- [THE TASK]:
The entries that follow must be given again exactly, with the pictures excluded.

Saved data entries:
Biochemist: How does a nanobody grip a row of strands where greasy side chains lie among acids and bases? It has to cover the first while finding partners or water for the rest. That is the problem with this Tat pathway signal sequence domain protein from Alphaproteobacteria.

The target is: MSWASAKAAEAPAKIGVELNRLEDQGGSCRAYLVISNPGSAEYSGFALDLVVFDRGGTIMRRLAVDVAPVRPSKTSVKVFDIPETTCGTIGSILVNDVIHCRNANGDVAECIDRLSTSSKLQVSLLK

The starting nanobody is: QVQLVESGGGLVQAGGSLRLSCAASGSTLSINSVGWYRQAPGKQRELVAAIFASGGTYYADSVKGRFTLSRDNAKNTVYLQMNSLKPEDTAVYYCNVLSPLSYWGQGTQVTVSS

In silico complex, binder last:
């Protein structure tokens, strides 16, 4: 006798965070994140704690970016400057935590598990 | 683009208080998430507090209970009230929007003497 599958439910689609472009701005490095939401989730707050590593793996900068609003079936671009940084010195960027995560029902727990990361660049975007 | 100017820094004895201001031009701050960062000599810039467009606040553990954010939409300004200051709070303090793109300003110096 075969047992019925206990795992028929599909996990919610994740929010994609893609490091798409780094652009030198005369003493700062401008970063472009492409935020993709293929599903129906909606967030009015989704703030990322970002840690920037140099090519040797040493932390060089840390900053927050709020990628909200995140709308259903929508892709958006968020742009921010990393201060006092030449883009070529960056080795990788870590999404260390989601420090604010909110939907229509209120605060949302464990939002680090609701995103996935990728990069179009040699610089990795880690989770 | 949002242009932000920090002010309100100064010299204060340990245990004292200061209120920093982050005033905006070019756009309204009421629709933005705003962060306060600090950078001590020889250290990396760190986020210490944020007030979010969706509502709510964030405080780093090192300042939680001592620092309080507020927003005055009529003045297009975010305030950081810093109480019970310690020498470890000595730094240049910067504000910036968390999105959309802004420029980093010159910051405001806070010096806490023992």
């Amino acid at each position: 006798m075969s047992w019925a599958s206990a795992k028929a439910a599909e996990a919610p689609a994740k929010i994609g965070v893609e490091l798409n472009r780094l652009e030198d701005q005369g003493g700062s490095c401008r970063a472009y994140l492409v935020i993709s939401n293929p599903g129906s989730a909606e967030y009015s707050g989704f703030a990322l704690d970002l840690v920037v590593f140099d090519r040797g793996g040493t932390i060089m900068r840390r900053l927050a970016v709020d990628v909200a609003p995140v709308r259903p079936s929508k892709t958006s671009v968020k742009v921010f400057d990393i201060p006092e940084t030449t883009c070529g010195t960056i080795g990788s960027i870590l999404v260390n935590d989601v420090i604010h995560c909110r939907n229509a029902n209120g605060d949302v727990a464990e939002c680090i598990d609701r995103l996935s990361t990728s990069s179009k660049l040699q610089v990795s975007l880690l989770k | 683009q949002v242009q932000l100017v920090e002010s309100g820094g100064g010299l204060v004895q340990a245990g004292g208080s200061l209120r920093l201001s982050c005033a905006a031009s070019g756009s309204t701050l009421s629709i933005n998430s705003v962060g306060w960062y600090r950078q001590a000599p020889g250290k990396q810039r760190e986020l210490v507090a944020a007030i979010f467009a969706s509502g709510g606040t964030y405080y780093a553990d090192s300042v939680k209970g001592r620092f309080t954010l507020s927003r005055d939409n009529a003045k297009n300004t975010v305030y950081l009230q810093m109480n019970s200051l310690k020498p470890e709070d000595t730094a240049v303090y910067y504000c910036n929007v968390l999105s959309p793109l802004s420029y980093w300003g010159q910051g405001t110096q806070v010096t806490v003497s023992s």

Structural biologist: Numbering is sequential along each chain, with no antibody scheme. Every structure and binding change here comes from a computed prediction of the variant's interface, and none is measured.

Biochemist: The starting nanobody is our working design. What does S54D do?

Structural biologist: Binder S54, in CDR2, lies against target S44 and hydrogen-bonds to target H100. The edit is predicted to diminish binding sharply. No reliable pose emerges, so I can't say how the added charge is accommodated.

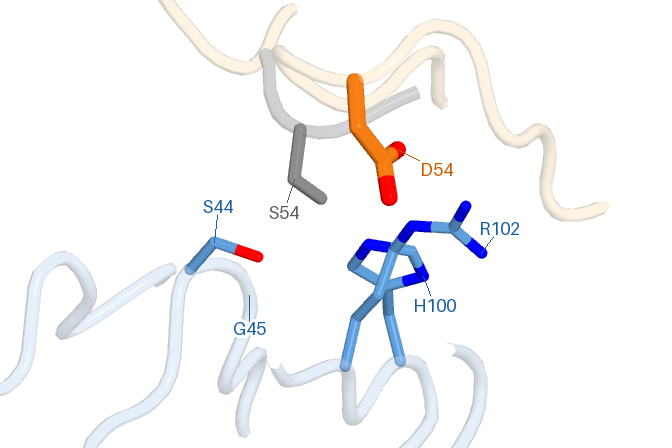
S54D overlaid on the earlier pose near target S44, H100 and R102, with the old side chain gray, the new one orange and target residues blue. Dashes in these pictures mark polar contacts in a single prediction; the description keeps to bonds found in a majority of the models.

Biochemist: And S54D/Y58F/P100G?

- [WRITTEN RESPONSE]:
Biochemist: How does a nanobody grip a row of strands where greasy side chains lie among acids and bases? It has to cover the first while finding partners or water for the rest. That is the problem with this Tat pathway signal sequence domain protein from Alphaproteobacteria.

The target is: MSWASAKAAEAPAKIGVELNRLEDQGGSCRAYLVISNPGSAEYSGFALDLVVFDRGGTIMRRLAVDVAPVRPSKTSVKVFDIPETTCGTIGSILVNDVIHCRNANGDVAECIDRLSTSSKLQVSLLK

The starting nanobody is: QVQLVESGGGLVQAGGSLRLSCAASGSTLSINSVGWYRQAPGKQRELVAAIFASGGTYYADSVKGRFTLSRDNAKNTVYLQMNSLKPEDTAVYYCNVLSPLSYWGQGTQVTVSS

In silico complex, binder last:
């Protein structure tokens, strides 16, 4: 006798965070994140704690970016400057935590598990 | 683009208080998430507090209970009230929007003497 599958439910689609472009701005490095939401989730707050590593793996900068609003079936671009940084010195960027995560029902727990990361660049975007 | 100017820094004895201001031009701050960062000599810039467009606040553990954010939409300004200051709070303090793109300003110096 075969047992019925206990795992028929599909996990919610994740929010994609893609490091798409780094652009030198005369003493700062401008970063472009492409935020993709293929599903129906909606967030009015989704703030990322970002840690920037140099090519040797040493932390060089840390900053927050709020990628909200995140709308259903929508892709958006968020742009921010990393201060006092030449883009070529960056080795990788870590999404260390989601420090604010909110939907229509209120605060949302464990939002680090609701995103996935990728990069179009040699610089990795880690989770 | 949002242009932000920090002010309100100064010299204060340990245990004292200061209120920093982050005033905006070019756009309204009421629709933005705003962060306060600090950078001590020889250290990396760190986020210490944020007030979010969706509502709510964030405080780093090192300042939680001592620092309080507020927003005055009529003045297009975010305030950081810093109480019970310690020498470890000595730094240049910067504000910036968390999105959309802004420029980093010159910051405001806070010096806490023992």
């Amino acid at each position: 006798m075969s047992w019925a599958s206990a795992k028929a439910a599909e996990a919610p689609a994740k929010i994609g965070v893609e490091l798409n472009r780094l652009e030198d701005q005369g003493g700062s490095c401008r970063a472009y994140l492409v935020i993709s939401n293929p599903g129906s989730a909606e967030y009015s707050g989704f703030a990322l704690d970002l840690v920037v590593f140099d090519r040797g793996g040493t932390i060089m900068r840390r900053l927050a970016v709020d990628v909200a609003p995140v709308r259903p079936s929508k892709t958006s671009v968020k742009v921010f400057d990393i201060p006092e940084t030449t883009c070529g010195t960056i080795g990788s960027i870590l999404v260390n935590d989601v420090i604010h995560c909110r939907n229509a029902n209120g605060d949302v727990a464990e939002c680090i598990d609701r995103l996935s990361t990728s990069s179009k660049l040699q610089v990795s975007l880690l989770k | 683009q949002v242009q932000l100017v920090e002010s309100g820094g100064g010299l204060v004895q340990a245990g004292g208080s200061l209120r920093l201001s982050c005033a905006a031009s070019g756009s309204t701050l009421s629709i933005n998430s705003v962060g306060w960062y600090r950078q001590a000599p020889g250290k990396q810039r760190e986020l210490v507090a944020a007030i979010f467009a969706s509502g709510g606040t964030y405080y780093a553990d090192s300042v939680k209970g001592r620092f309080t954010l507020s927003r005055d939409n009529a003045k297009n300004t975010v305030y950081l009230q810093m109480n019970s200051l310690k020498p470890e709070d000595t730094a240049v303090y910067y504000c910036n929007v968390l999105s959309p793109l802004s420029y980093w300003g010159q910051g405001t110096q806070v010096t806490v003497s023992s």

Structural biologist: Numbering is sequential along each chain, with no antibody scheme. Every structure and binding change here comes from a computed prediction of the variant's interface, and none is measured.

Biochemist: The starting nanobody is our working design. What does S54D do?

Structural biologist: Binder S54, in CDR2, lies against target S44 and hydrogen-bonds to target H100. The edit is predicted to diminish binding sharply. No reliable pose emerges, so I can't say how the added charge is accommodated.

S54D overlaid on the earlier pose near target S44, H100 and R102, with the old side chain gray, the new one orange and target residues blue. Dashes in these pictures mark polar contacts in a single prediction; the description keeps to bonds found in a majority of the models.

Biochemist: And S54D/Y58F/P100G?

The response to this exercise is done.